--- Supplied information ---
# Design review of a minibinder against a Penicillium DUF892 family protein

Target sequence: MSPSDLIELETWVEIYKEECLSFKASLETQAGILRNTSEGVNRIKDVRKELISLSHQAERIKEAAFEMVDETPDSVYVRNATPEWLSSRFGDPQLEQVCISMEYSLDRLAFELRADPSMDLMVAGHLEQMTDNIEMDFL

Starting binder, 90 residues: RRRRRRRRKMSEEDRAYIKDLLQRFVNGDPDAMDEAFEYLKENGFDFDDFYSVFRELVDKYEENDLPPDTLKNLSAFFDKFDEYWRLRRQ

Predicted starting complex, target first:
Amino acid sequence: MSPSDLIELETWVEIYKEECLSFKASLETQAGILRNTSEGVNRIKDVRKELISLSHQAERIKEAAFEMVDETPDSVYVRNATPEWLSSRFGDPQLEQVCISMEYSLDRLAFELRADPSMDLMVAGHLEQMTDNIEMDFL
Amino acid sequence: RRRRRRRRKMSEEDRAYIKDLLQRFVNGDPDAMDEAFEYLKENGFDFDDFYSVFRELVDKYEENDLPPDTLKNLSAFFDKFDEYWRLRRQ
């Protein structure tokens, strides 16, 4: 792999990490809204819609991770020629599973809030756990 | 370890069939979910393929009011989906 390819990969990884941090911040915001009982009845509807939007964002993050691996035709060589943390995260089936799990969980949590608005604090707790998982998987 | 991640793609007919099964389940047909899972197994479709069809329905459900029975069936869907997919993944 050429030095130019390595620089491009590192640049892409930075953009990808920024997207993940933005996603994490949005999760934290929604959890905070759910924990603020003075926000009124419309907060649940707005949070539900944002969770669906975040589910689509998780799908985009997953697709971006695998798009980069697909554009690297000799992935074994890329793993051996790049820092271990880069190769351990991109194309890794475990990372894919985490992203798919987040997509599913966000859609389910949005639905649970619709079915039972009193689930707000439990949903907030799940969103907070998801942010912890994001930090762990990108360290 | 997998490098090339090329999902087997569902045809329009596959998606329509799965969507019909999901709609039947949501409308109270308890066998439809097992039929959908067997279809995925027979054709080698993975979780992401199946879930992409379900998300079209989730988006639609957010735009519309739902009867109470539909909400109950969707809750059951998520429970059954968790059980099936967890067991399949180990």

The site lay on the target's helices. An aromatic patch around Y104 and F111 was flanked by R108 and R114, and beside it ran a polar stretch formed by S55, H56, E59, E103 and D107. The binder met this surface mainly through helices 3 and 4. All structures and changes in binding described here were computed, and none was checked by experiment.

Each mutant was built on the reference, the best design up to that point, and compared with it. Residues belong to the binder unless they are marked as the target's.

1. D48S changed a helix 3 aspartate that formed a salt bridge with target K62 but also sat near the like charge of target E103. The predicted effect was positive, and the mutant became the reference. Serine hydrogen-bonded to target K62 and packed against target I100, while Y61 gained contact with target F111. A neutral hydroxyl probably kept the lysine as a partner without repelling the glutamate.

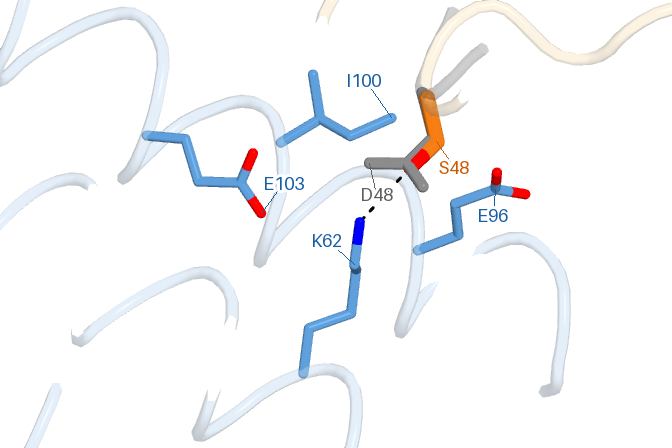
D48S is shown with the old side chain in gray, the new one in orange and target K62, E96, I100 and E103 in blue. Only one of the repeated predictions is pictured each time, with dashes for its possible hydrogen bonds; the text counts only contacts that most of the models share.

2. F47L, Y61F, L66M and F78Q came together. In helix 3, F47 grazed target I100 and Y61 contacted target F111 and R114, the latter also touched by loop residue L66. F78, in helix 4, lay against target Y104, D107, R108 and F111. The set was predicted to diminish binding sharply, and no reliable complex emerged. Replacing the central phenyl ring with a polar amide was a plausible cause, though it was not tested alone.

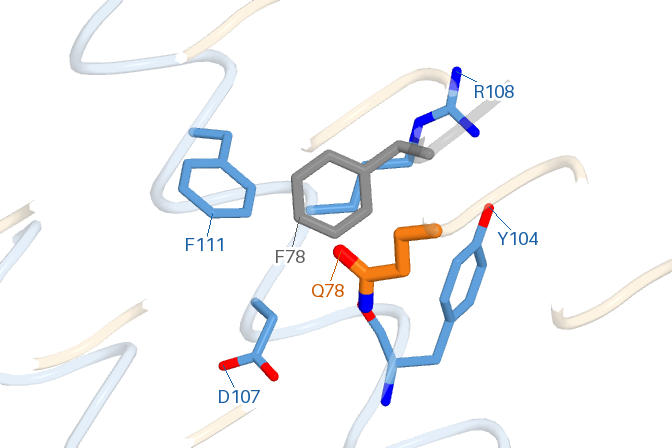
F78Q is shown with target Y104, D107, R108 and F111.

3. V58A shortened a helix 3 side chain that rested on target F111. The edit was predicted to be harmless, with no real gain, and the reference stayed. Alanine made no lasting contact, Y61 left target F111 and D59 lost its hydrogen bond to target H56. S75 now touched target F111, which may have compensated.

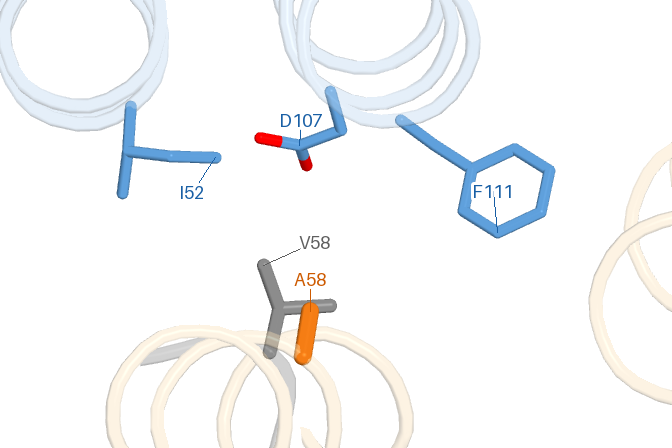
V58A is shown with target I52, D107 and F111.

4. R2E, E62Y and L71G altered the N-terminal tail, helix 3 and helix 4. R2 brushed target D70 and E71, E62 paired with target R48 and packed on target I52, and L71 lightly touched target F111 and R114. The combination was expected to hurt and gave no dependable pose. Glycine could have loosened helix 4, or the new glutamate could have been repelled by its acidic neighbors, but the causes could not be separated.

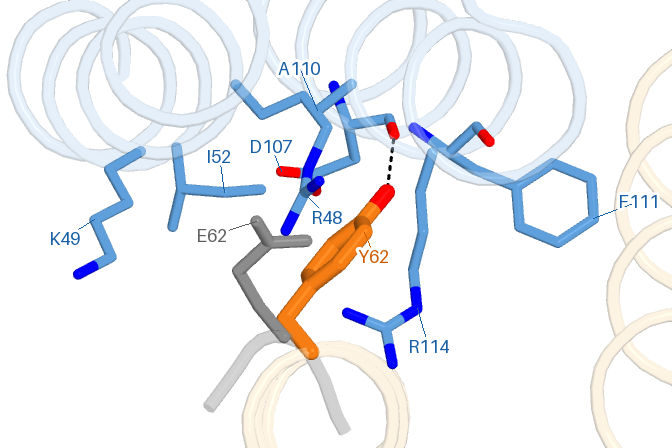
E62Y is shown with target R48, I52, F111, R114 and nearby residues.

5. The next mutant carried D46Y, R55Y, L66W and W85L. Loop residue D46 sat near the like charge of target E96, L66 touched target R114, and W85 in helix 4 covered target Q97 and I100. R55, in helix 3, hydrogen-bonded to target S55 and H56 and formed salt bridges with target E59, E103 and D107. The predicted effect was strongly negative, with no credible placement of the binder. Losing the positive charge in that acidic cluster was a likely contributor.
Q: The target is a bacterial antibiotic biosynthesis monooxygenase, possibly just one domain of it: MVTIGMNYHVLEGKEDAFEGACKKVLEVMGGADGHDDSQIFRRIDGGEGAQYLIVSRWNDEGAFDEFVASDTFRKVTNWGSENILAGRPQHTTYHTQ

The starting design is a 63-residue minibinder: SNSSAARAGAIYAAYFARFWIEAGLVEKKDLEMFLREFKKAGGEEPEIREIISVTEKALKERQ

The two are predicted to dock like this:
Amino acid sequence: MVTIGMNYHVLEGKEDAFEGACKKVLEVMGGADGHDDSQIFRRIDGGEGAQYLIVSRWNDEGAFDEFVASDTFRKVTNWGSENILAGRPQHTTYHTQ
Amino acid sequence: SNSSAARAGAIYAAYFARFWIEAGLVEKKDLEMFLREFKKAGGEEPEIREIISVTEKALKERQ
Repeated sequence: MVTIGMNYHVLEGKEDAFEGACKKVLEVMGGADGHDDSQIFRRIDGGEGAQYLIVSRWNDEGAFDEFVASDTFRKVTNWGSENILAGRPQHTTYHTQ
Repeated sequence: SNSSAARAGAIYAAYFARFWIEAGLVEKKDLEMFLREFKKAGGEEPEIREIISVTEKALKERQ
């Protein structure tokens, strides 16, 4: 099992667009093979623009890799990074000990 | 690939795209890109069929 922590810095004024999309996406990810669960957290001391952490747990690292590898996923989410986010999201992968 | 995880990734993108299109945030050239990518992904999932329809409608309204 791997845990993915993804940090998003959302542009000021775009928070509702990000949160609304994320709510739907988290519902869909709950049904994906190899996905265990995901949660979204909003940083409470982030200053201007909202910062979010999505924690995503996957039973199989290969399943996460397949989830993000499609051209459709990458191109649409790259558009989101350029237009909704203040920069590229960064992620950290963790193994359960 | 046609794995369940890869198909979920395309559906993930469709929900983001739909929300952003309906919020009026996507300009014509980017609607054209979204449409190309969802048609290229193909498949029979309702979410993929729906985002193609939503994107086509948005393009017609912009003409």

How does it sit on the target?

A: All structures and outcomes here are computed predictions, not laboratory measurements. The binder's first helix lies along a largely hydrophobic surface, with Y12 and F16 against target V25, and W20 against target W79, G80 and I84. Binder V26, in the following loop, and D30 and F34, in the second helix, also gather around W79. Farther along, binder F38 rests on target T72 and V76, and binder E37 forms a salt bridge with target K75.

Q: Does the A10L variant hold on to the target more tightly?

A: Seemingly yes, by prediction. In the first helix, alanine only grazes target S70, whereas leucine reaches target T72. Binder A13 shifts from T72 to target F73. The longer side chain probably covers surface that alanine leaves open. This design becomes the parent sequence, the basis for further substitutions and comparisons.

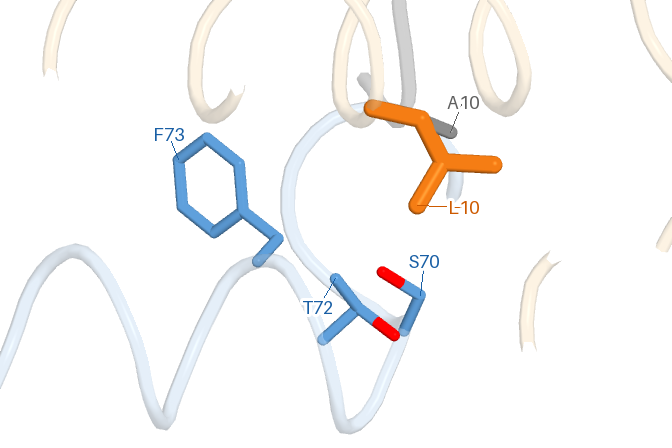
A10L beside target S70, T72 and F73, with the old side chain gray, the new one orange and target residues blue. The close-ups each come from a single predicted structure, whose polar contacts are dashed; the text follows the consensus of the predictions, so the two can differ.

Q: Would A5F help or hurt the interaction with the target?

--- Task prompt ---
Please provide a faithful transcription of all the data, pictures excluded.

--- Finished exercise ---
# Design review of a minibinder against a Penicillium DUF892 family protein

Target sequence: MSPSDLIELETWVEIYKEECLSFKASLETQAGILRNTSEGVNRIKDVRKELISLSHQAERIKEAAFEMVDETPDSVYVRNATPEWLSSRFGDPQLEQVCISMEYSLDRLAFELRADPSMDLMVAGHLEQMTDNIEMDFL

Starting binder, 90 residues: RRRRRRRRKMSEEDRAYIKDLLQRFVNGDPDAMDEAFEYLKENGFDFDDFYSVFRELVDKYEENDLPPDTLKNLSAFFDKFDEYWRLRRQ

Predicted starting complex, target first:
Amino acid sequence: MSPSDLIELETWVEIYKEECLSFKASLETQAGILRNTSEGVNRIKDVRKELISLSHQAERIKEAAFEMVDETPDSVYVRNATPEWLSSRFGDPQLEQVCISMEYSLDRLAFELRADPSMDLMVAGHLEQMTDNIEMDFL
Amino acid sequence: RRRRRRRRKMSEEDRAYIKDLLQRFVNGDPDAMDEAFEYLKENGFDFDDFYSVFRELVDKYEENDLPPDTLKNLSAFFDKFDEYWRLRRQ
């Protein structure tokens, strides 16, 4: 792999990490809204819609991770020629599973809030756990 | 370890069939979910393929009011989906 390819990969990884941090911040915001009982009845509807939007964002993050691996035709060589943390995260089936799990969980949590608005604090707790998982998987 | 991640793609007919099964389940047909899972197994479709069809329905459900029975069936869907997919993944 050429030095130019390595620089491009590192640049892409930075953009990808920024997207993940933005996603994490949005999760934290929604959890905070759910924990603020003075926000009124419309907060649940707005949070539900944002969770669906975040589910689509998780799908985009997953697709971006695998798009980069697909554009690297000799992935074994890329793993051996790049820092271990880069190769351990991109194309890794475990990372894919985490992203798919987040997509599913966000859609389910949005639905649970619709079915039972009193689930707000439990949903907030799940969103907070998801942010912890994001930090762990990108360290 | 997998490098090339090329999902087997569902045809329009596959998606329509799965969507019909999901709609039947949501409308109270308890066998439809097992039929959908067997279809995925027979054709080698993975979780992401199946879930992409379900998300079209989730988006639609957010735009519309739902009867109470539909909400109950969707809750059951998520429970059954968790059980099936967890067991399949180990």

The site lay on the target's helices. An aromatic patch around Y104 and F111 was flanked by R108 and R114, and beside it ran a polar stretch formed by S55, H56, E59, E103 and D107. The binder met this surface mainly through helices 3 and 4. All structures and changes in binding described here were computed, and none was checked by experiment.

Each mutant was built on the reference, the best design up to that point, and compared with it. Residues belong to the binder unless they are marked as the target's.

1. D48S changed a helix 3 aspartate that formed a salt bridge with target K62 but also sat near the like charge of target E103. The predicted effect was positive, and the mutant became the reference. Serine hydrogen-bonded to target K62 and packed against target I100, while Y61 gained contact with target F111. A neutral hydroxyl probably kept the lysine as a partner without repelling the glutamate.

D48S is shown with the old side chain in gray, the new one in orange and target K62, E96, I100 and E103 in blue. Only one of the repeated predictions is pictured each time, with dashes for its possible hydrogen bonds; the text counts only contacts that most of the models share.

2. F47L, Y61F, L66M and F78Q came together. In helix 3, F47 grazed target I100 and Y61 contacted target F111 and R114, the latter also touched by loop residue L66. F78, in helix 4, lay against target Y104, D107, R108 and F111. The set was predicted to diminish binding sharply, and no reliable complex emerged. Replacing the central phenyl ring with a polar amide was a plausible cause, though it was not tested alone.

F78Q is shown with target Y104, D107, R108 and F111.

3. V58A shortened a helix 3 side chain that rested on target F111. The edit was predicted to be harmless, with no real gain, and the reference stayed. Alanine made no lasting contact, Y61 left target F111 and D59 lost its hydrogen bond to target H56. S75 now touched target F111, which may have compensated.

V58A is shown with target I52, D107 and F111.

4. R2E, E62Y and L71G altered the N-terminal tail, helix 3 and helix 4. R2 brushed target D70 and E71, E62 paired with target R48 and packed on target I52, and L71 lightly touched target F111 and R114. The combination was expected to hurt and gave no dependable pose. Glycine could have loosened helix 4, or the new glutamate could have been repelled by its acidic neighbors, but the causes could not be separated.

E62Y is shown with target R48, I52, F111, R114 and nearby residues.

5. The next mutant carried D46Y, R55Y, L66W and W85L. Loop residue D46 sat near the like charge of target E96, L66 touched target R114, and W85 in helix 4 covered target Q97 and I100. R55, in helix 3, hydrogen-bonded to target S55 and H56 and formed salt bridges with target E59, E103 and D107. The predicted effect was strongly negative, with no credible placement of the binder. Losing the positive charge in that acidic cluster was a likely contributor.
Q: The target is a bacterial antibiotic biosynthesis monooxygenase, possibly just one domain of it: MVTIGMNYHVLEGKEDAFEGACKKVLEVMGGADGHDDSQIFRRIDGGEGAQYLIVSRWNDEGAFDEFVASDTFRKVTNWGSENILAGRPQHTTYHTQ

The starting design is a 63-residue minibinder: SNSSAARAGAIYAAYFARFWIEAGLVEKKDLEMFLREFKKAGGEEPEIREIISVTEKALKERQ

The two are predicted to dock like this:
Amino acid sequence: MVTIGMNYHVLEGKEDAFEGACKKVLEVMGGADGHDDSQIFRRIDGGEGAQYLIVSRWNDEGAFDEFVASDTFRKVTNWGSENILAGRPQHTTYHTQ
Amino acid sequence: SNSSAARAGAIYAAYFARFWIEAGLVEKKDLEMFLREFKKAGGEEPEIREIISVTEKALKERQ
Repeated sequence: MVTIGMNYHVLEGKEDAFEGACKKVLEVMGGADGHDDSQIFRRIDGGEGAQYLIVSRWNDEGAFDEFVASDTFRKVTNWGSENILAGRPQHTTYHTQ
Repeated sequence: SNSSAARAGAIYAAYFARFWIEAGLVEKKDLEMFLREFKKAGGEEPEIREIISVTEKALKERQ
């Protein structure tokens, strides 16, 4: 099992667009093979623009890799990074000990 | 690939795209890109069929 922590810095004024999309996406990810669960957290001391952490747990690292590898996923989410986010999201992968 | 995880990734993108299109945030050239990518992904999932329809409608309204 791997845990993915993804940090998003959302542009000021775009928070509702990000949160609304994320709510739907988290519902869909709950049904994906190899996905265990995901949660979204909003940083409470982030200053201007909202910062979010999505924690995503996957039973199989290969399943996460397949989830993000499609051209459709990458191109649409790259558009989101350029237009909704203040920069590229960064992620950290963790193994359960 | 046609794995369940890869198909979920395309559906993930469709929900983001739909929300952003309906919020009026996507300009014509980017609607054209979204449409190309969802048609290229193909498949029979309702979410993929729906985002193609939503994107086509948005393009017609912009003409």

How does it sit on the target?

A: All structures and outcomes here are computed predictions, not laboratory measurements. The binder's first helix lies along a largely hydrophobic surface, with Y12 and F16 against target V25, and W20 against target W79, G80 and I84. Binder V26, in the following loop, and D30 and F34, in the second helix, also gather around W79. Farther along, binder F38 rests on target T72 and V76, and binder E37 forms a salt bridge with target K75.

Q: Does the A10L variant hold on to the target more tightly?

A: Seemingly yes, by prediction. In the first helix, alanine only grazes target S70, whereas leucine reaches target T72. Binder A13 shifts from T72 to target F73. The longer side chain probably covers surface that alanine leaves open. This design becomes the parent sequence, the basis for further substitutions and comparisons.

A10L beside target S70, T72 and F73, with the old side chain gray, the new one orange and target residues blue. The close-ups each come from a single predicted structure, whose polar contacts are dashed; the text follows the consensus of the predictions, so the two can differ.

Q: Would A5F help or hurt the interaction with the target?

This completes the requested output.